On the eve of National School Choice Week’s kickoff in New Orleans, Robert Enlow writes that we’ve got a long way to go to give all parents access to choice.

National School Choice Week kicks off on January 21, 2012 in New Orleans.

By Robert Enlow

During a cold week last January, thousands of parents and grandparents throughout the country marched on state capitols and held town hall meetings, expos, movie screenings and even a grandmas’ coffeehouse – all in the name of more educational freedom.

Robert Enlow, President and CEO of the Friedman Foundation for Educational Choice

They shared one concern: with more than 1 million children dropping out of school annually, public schools were not delivering the quality education every child deserves.

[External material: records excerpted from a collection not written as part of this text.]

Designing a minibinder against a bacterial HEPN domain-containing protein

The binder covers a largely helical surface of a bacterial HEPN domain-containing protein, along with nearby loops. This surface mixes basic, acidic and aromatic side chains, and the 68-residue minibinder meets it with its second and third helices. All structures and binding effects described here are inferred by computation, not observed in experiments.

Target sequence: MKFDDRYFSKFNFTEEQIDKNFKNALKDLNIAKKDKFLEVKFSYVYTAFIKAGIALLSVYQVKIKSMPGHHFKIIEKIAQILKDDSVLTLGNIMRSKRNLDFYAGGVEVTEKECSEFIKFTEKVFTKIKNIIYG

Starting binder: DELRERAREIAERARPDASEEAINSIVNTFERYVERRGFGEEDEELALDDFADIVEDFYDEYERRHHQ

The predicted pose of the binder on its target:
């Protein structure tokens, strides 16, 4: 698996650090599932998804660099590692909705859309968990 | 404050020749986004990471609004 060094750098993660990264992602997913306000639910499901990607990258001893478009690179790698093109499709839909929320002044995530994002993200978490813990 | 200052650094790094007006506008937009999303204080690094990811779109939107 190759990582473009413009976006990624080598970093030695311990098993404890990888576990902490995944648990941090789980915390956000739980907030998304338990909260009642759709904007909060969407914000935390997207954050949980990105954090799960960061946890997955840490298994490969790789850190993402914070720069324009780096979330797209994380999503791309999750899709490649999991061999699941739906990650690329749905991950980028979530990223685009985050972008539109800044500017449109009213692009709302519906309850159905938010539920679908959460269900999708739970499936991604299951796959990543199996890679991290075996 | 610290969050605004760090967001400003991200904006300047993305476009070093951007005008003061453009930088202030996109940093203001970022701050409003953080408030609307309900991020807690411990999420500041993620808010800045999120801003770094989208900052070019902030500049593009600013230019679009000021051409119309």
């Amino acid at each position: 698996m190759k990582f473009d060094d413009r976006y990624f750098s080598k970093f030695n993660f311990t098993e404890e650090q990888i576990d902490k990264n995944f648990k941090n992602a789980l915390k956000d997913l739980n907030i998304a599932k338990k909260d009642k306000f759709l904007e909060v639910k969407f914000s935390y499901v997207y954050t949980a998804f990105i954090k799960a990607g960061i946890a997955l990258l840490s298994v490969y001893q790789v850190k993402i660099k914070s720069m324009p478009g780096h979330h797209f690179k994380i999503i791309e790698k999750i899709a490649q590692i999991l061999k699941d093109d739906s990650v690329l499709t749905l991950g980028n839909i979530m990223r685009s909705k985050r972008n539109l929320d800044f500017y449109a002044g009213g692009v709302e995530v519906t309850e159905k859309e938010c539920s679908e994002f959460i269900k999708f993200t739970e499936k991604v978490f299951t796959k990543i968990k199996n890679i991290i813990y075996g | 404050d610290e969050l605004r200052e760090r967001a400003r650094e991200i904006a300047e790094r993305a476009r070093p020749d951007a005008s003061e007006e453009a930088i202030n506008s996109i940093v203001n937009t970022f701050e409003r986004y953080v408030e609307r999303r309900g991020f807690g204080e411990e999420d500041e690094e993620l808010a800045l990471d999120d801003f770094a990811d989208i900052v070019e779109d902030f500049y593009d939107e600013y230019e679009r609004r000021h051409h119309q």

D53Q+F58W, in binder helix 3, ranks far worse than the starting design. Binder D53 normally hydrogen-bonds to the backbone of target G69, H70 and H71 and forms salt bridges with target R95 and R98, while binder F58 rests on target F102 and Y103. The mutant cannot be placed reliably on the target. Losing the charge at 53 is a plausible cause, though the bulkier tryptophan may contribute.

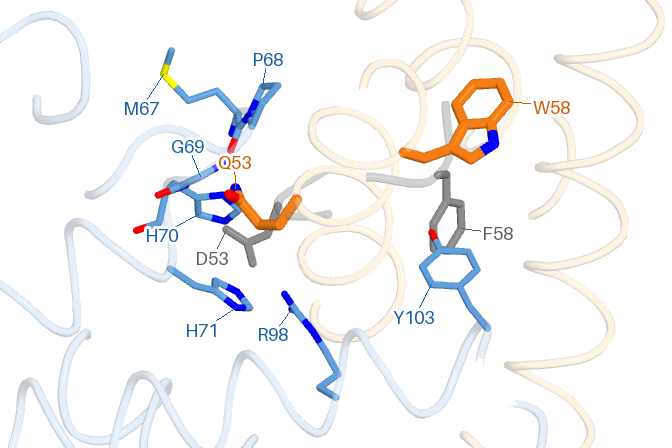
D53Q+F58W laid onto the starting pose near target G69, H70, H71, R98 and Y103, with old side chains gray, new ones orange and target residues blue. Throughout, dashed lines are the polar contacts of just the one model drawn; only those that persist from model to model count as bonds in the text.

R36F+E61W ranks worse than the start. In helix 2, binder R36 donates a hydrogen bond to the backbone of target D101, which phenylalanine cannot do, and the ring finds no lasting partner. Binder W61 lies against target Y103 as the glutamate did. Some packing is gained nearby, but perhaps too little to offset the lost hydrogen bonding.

Now, parents and grandparents are lining up again next week to participate in National School Choice Week 2012 and further amplify the call for effective schools that motivate and challenge our students.

While politicians keep talking about pouring more money into schools, citizens are getting more engaged to demand school choice.

They understand that too many children are trapped in inner-city schools where it is dangerous to even walk to school every day and where academic success is a forgotten memory. They believe that too many children – rich or poor, rural, urban or suburban – are not being challenged in the classroom. And they are getting fed up with a system where only the wealthy can afford to move their children to a more effective school.

What they want is simple: a system that doesn’t assign children to schools based on address but instead allows parents to select a school based on a child’s need. Parents want to be able to choose a school that may offer a curriculum that works best for their child, or that is safer or that teaches values similar to what is taught at home.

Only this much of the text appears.